In contrast to some Western countries, in Japan only a few out of every 100 babies are born in a single marriage, suggesting a stronger relationship between marriage and the number of newborns.
Some couples are postponing their weddings to wait for large gatherings to be allowed again, while others affected by the economic pandemic difficulties have probably given up on marriage forever, said Takumi Fujinami of Japan’s Research institute.
There is a high probability that the decline in marriages in 2020 will also reduce the number of newborns for a certain period from this year onwards, Fujinami said.

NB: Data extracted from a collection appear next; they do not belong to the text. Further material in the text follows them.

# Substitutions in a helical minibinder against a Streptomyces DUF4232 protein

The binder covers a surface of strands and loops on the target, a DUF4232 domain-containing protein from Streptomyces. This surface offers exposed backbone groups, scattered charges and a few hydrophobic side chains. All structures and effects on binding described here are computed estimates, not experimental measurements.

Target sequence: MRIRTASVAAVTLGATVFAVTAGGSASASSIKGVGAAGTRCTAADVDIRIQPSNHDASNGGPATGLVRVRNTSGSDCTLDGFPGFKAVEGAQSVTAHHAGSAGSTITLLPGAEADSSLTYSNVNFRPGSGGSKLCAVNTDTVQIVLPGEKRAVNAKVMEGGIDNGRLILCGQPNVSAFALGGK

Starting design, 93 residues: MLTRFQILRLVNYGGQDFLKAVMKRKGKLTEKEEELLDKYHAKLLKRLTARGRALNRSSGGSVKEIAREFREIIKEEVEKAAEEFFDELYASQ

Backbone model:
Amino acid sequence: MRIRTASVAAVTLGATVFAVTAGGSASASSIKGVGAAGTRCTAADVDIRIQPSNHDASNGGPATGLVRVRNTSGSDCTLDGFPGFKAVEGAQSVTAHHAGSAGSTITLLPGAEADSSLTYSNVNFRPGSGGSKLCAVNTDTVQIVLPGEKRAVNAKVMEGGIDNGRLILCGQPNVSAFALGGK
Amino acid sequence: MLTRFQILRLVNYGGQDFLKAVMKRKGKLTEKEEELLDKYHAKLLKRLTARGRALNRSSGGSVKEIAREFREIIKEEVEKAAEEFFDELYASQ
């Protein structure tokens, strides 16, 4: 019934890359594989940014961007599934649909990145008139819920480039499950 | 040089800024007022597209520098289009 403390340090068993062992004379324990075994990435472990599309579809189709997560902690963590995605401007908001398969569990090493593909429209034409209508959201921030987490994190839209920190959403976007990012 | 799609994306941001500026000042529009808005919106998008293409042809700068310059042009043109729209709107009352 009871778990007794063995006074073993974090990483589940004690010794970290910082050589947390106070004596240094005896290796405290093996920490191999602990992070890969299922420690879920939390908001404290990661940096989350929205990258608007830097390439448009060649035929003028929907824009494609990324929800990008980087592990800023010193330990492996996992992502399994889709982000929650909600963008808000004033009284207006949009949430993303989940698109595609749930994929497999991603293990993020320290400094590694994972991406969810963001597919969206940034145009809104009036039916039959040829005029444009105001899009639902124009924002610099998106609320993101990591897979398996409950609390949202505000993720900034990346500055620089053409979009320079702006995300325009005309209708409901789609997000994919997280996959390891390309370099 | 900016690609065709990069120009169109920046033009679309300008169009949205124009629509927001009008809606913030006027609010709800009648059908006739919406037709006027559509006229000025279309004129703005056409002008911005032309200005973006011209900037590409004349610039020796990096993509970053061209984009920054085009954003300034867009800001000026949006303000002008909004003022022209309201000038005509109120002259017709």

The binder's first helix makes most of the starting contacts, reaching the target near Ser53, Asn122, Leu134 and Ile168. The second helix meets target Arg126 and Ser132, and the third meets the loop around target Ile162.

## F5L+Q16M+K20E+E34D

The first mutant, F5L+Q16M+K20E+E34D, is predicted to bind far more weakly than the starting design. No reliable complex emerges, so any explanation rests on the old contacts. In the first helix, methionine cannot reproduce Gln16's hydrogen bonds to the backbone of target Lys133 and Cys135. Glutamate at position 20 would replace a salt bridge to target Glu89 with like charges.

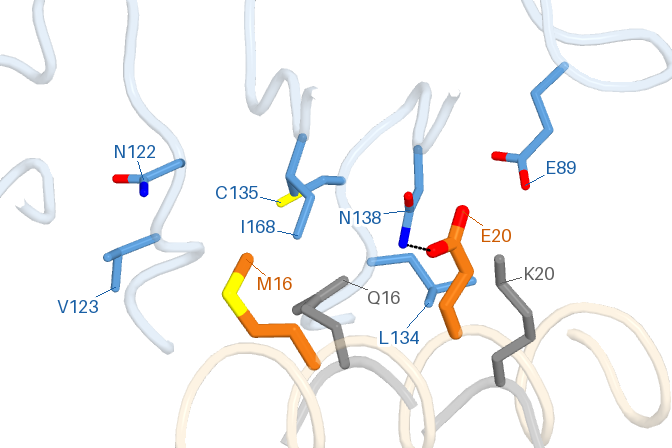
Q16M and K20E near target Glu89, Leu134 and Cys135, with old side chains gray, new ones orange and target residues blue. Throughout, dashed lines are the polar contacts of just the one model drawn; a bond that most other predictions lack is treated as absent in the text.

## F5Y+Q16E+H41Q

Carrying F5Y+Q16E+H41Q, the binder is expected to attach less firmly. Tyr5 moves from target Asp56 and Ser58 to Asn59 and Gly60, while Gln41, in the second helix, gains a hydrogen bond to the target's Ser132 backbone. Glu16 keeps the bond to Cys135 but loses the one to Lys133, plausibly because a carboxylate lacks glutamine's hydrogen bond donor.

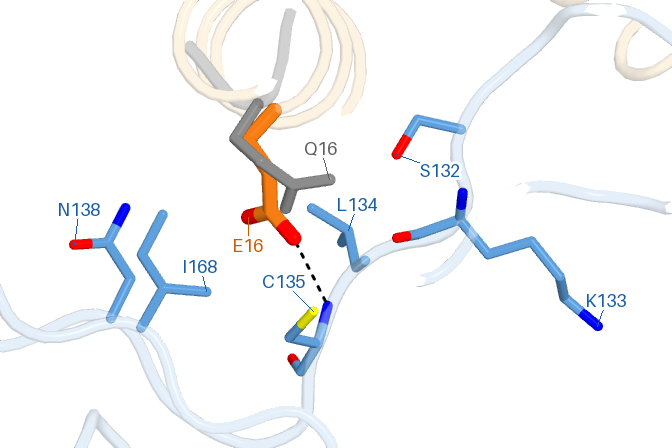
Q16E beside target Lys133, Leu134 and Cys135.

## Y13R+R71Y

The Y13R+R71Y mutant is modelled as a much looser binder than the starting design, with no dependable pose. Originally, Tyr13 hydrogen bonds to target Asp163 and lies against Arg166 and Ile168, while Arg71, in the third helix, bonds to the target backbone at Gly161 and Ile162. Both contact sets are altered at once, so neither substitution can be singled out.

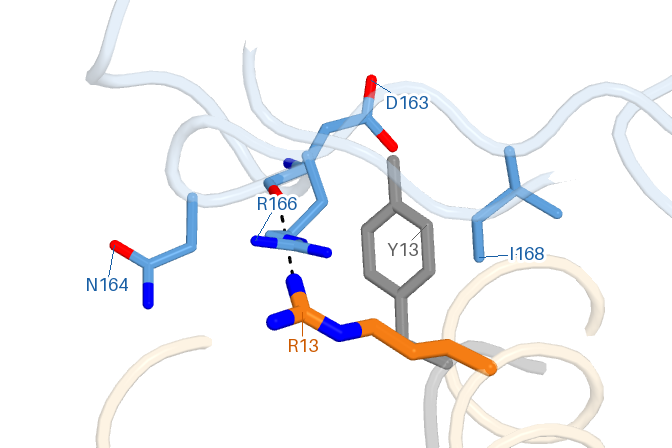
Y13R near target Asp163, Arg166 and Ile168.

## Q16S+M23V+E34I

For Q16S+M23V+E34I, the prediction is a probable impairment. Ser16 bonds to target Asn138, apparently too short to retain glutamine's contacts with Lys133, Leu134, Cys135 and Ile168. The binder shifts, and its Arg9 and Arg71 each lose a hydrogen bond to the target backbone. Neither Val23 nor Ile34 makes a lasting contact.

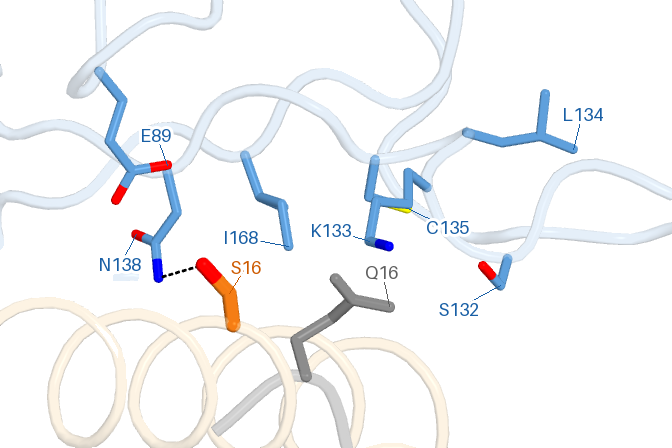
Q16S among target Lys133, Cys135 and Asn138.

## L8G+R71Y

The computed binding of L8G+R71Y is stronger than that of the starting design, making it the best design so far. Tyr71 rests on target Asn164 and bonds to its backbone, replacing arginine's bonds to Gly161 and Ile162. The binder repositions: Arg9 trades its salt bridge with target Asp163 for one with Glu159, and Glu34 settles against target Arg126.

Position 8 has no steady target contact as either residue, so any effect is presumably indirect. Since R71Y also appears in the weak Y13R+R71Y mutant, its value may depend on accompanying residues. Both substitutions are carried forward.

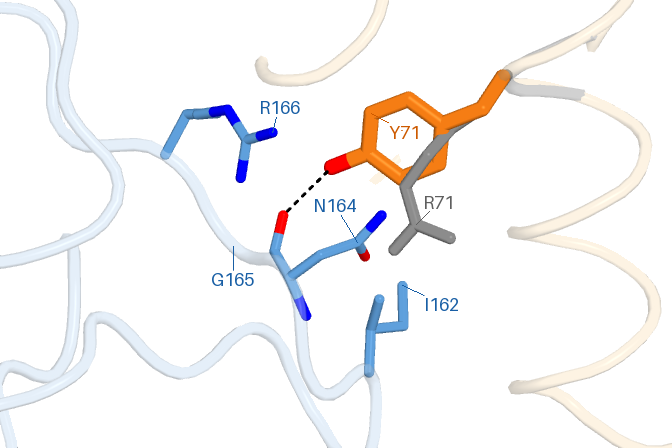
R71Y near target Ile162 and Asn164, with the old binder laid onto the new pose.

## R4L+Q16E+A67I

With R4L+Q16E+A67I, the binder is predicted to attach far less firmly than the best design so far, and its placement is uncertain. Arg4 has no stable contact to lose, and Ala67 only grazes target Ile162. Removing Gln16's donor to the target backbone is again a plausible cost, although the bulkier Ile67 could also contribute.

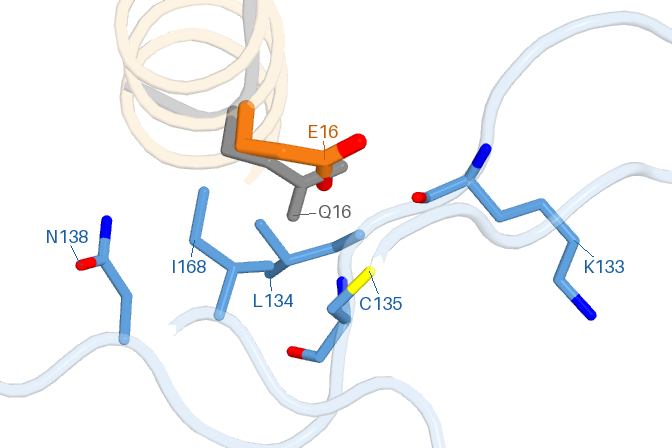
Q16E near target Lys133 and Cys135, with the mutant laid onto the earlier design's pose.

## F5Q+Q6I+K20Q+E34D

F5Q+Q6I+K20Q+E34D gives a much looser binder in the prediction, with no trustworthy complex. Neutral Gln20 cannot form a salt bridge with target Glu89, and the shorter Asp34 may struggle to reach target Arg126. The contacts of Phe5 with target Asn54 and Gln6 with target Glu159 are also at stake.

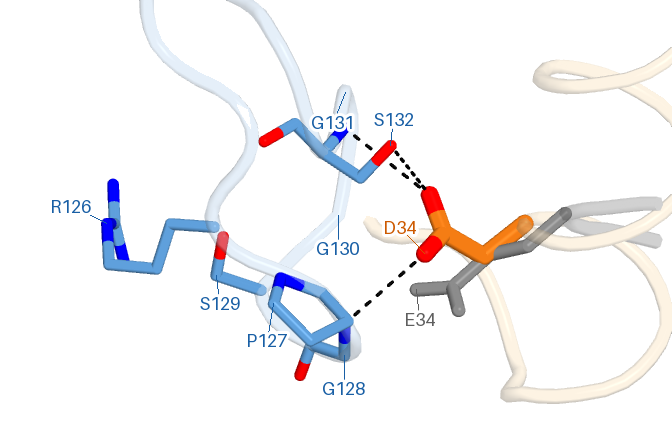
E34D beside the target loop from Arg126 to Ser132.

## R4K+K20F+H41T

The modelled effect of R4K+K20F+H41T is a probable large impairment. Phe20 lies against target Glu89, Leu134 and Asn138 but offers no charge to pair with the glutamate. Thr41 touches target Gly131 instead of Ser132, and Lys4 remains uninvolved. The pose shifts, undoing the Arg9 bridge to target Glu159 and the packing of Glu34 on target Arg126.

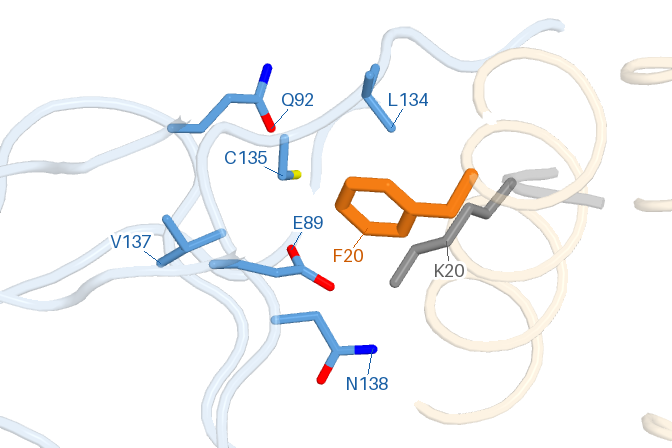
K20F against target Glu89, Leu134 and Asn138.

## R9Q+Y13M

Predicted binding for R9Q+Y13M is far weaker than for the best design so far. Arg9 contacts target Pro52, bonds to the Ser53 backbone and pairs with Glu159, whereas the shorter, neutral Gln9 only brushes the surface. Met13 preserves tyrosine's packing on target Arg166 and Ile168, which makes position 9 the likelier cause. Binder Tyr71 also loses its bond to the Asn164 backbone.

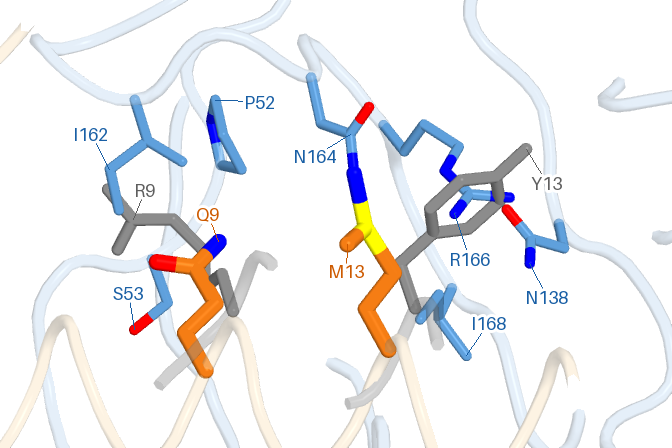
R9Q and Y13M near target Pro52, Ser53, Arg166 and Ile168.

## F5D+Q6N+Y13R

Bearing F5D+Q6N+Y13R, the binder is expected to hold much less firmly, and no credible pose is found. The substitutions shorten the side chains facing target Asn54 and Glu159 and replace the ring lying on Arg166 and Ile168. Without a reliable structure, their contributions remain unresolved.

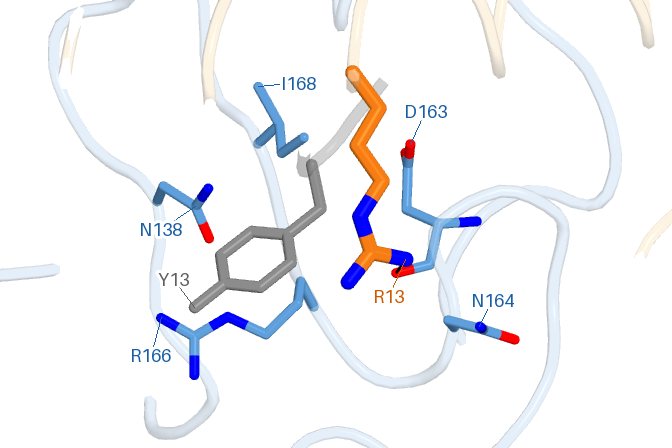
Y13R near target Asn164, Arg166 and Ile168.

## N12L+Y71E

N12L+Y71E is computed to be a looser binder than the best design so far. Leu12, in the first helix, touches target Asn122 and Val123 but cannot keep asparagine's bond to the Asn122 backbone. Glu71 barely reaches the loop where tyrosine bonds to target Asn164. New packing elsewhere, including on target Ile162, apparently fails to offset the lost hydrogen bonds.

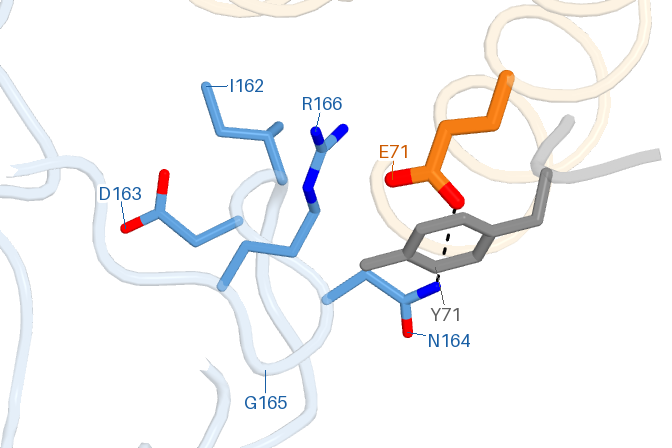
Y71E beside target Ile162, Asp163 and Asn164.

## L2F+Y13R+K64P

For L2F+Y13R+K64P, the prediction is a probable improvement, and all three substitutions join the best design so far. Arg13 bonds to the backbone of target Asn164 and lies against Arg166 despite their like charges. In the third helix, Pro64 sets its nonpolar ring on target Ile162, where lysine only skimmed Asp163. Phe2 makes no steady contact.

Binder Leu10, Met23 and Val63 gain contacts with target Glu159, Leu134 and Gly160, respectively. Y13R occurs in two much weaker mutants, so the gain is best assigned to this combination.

The annual number of newborns in Japan fell by almost half in the 1940s until 2019, prompting former Prime Minister Shinzo Abe to call the phenomenon a “national crisis.” The decline in the birth rate and longevity of the elderly has made the country the most compelling in the world, with 35.9 million people – 28 percent of the population – over the age of 65.
In recent weeks, the incidence of KOVID-19 has been declining on a daily basis, following a peak in early January. But Tokyo and nine other prefectures are still in a state of emergency.
Japan has reported about 426,000 cases of infection and 7,549 deaths, according to NHK public television.